Аккерман отвечает сухо:
– Нет. Нечего, – Кaта встречается с ним взглядом и внутренне вздрагивает, замечая то же холодное выражение, что с минуту назад было адресовано Дункану и Ханджи.
“Стало быть, вот так это происходит?” – невольно спрашивает она себя. Кажется, будто бы он в её сторону добровольно смотреть не хочет больше, одну кровать делить отказывается и завтракает один, избегая её. Катрина чувствует, будто их отношения ускользают из её пальцев, словно песок полигона. Голова полнится не прошенными вопросами. Как так получилось, что они отдалились так быстро? Может, лейтенант сама себе всё выдумала и додумала, а его слова о любви не были искренни? Неужели возможно разлюбить только из-за сервиза? И разве ей действительно так важен этот сервиз?..
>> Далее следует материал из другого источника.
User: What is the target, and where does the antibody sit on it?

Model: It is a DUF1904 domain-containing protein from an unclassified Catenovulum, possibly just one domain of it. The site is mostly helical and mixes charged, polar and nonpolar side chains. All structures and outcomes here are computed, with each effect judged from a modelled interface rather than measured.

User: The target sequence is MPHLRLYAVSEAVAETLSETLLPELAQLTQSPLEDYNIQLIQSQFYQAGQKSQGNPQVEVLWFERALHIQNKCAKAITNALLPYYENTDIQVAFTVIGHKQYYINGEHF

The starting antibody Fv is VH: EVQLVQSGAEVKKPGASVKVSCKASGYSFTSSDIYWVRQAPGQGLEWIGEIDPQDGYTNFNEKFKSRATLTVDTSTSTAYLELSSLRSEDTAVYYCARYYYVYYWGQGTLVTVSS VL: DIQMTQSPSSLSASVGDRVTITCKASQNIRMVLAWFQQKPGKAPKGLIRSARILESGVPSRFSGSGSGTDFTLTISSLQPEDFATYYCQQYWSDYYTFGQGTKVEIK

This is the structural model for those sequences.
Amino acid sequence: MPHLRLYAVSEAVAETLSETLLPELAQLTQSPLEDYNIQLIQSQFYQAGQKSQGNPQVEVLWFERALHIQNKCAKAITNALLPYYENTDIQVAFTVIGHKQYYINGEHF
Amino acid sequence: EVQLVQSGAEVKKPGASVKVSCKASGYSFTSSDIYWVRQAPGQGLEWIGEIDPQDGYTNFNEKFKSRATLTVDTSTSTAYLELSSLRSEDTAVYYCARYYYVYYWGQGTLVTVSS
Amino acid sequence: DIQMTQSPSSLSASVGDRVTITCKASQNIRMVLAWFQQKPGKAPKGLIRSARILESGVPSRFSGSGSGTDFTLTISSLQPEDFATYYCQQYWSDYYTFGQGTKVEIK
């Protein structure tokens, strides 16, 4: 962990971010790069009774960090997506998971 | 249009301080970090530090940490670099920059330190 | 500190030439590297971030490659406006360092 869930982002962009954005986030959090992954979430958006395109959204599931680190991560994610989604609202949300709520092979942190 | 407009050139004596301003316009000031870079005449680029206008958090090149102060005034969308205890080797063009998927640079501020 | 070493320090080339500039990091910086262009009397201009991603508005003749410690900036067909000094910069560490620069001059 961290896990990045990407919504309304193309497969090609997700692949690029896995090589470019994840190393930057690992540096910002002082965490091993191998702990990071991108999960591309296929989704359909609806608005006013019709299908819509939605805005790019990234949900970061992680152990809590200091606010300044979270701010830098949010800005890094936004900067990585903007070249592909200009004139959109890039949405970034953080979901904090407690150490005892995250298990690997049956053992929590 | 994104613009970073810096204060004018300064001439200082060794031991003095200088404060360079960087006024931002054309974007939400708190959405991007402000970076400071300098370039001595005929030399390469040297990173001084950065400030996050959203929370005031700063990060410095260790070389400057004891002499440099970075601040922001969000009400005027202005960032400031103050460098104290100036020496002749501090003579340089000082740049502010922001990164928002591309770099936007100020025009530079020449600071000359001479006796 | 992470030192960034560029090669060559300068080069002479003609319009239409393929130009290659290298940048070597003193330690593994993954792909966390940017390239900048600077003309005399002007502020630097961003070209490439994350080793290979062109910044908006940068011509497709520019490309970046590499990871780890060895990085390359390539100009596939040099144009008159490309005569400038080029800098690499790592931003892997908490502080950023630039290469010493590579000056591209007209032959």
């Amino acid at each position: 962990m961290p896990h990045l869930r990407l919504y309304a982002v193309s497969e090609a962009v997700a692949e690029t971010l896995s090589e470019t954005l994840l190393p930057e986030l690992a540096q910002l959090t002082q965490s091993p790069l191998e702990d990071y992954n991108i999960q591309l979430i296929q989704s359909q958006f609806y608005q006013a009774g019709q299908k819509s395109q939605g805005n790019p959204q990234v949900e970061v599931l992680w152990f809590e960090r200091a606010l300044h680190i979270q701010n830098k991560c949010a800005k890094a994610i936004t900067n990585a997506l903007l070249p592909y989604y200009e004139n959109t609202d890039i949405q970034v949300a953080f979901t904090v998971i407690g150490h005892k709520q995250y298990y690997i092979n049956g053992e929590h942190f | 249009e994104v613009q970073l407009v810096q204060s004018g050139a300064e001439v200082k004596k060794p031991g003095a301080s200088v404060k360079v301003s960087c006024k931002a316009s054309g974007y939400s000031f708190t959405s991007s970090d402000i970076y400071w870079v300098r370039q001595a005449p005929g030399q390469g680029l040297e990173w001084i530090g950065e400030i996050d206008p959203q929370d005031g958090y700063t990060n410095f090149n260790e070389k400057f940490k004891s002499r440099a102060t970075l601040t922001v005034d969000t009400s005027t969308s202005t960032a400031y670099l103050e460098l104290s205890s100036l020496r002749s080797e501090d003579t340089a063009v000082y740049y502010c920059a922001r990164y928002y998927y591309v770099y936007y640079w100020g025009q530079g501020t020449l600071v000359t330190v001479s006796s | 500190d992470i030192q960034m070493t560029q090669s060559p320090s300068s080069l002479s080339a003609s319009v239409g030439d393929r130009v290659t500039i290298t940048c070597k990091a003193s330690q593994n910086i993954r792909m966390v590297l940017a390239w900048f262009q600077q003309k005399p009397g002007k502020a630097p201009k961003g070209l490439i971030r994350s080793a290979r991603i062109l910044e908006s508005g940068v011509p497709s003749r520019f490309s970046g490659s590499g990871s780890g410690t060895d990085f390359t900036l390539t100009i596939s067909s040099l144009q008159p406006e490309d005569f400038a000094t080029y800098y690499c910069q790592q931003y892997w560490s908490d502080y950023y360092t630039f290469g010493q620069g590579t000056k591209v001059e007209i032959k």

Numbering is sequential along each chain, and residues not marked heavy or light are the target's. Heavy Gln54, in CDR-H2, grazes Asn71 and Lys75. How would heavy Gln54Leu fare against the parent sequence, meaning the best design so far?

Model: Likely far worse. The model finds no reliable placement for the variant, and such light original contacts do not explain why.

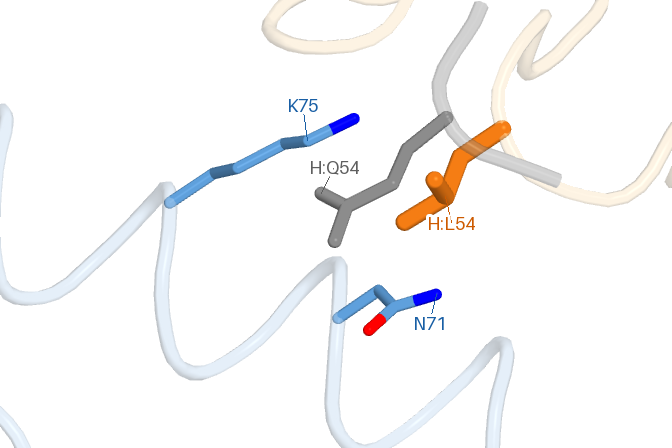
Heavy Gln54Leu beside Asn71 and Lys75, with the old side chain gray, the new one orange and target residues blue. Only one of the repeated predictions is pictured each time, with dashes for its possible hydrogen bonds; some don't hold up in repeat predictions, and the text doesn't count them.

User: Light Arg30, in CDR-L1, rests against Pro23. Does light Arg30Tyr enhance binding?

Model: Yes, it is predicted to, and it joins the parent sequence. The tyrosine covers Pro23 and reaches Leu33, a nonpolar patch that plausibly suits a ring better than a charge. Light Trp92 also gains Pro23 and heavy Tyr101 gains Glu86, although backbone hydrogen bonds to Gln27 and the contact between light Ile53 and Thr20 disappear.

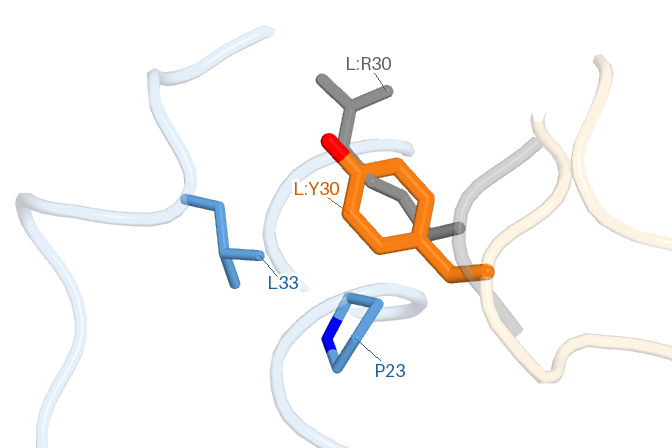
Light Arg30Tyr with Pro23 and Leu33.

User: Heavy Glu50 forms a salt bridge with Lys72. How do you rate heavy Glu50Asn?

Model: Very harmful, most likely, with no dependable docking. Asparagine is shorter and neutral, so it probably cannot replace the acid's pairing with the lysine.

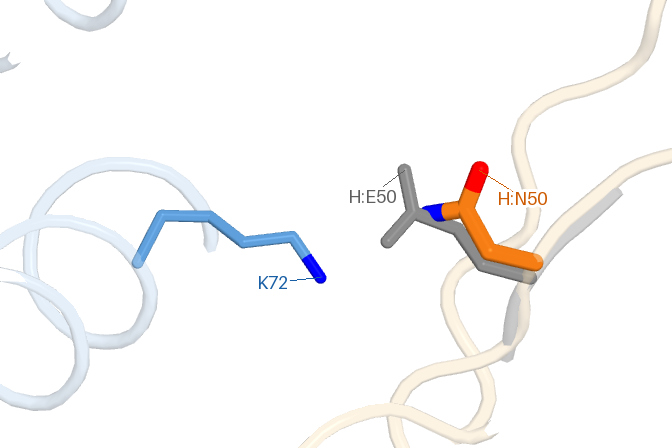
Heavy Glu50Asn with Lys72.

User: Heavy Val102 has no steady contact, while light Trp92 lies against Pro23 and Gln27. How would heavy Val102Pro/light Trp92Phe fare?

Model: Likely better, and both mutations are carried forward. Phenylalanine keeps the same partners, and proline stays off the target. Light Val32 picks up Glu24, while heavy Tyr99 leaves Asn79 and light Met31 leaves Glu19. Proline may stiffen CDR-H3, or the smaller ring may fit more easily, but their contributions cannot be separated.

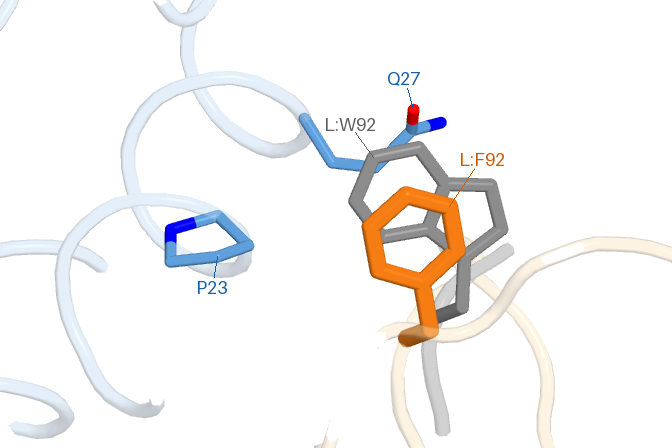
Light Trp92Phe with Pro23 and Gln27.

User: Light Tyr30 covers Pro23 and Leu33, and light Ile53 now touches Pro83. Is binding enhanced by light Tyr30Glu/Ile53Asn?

Слюна предательски становится вязче, а во рту пересыхает – отчаянно хочется сглотнуть; Катрина напрягает ладони, не позволяя себе сжать их в кулаки и сбросить напряжение – всё это равносильно вывешенному белому флагу. Такого удовольствия она ему не предоставит.
Дункан тем временем упорствует, явно положив целью вогнать хоть кого-нибудь в краску. После их с Леви раскрытия перед корпусом почему-то многие считали своим долгом пустить в них шпильку.
– Быть может, хотите сообщить своей ненаглядной, когда вернётесь в гнездышко?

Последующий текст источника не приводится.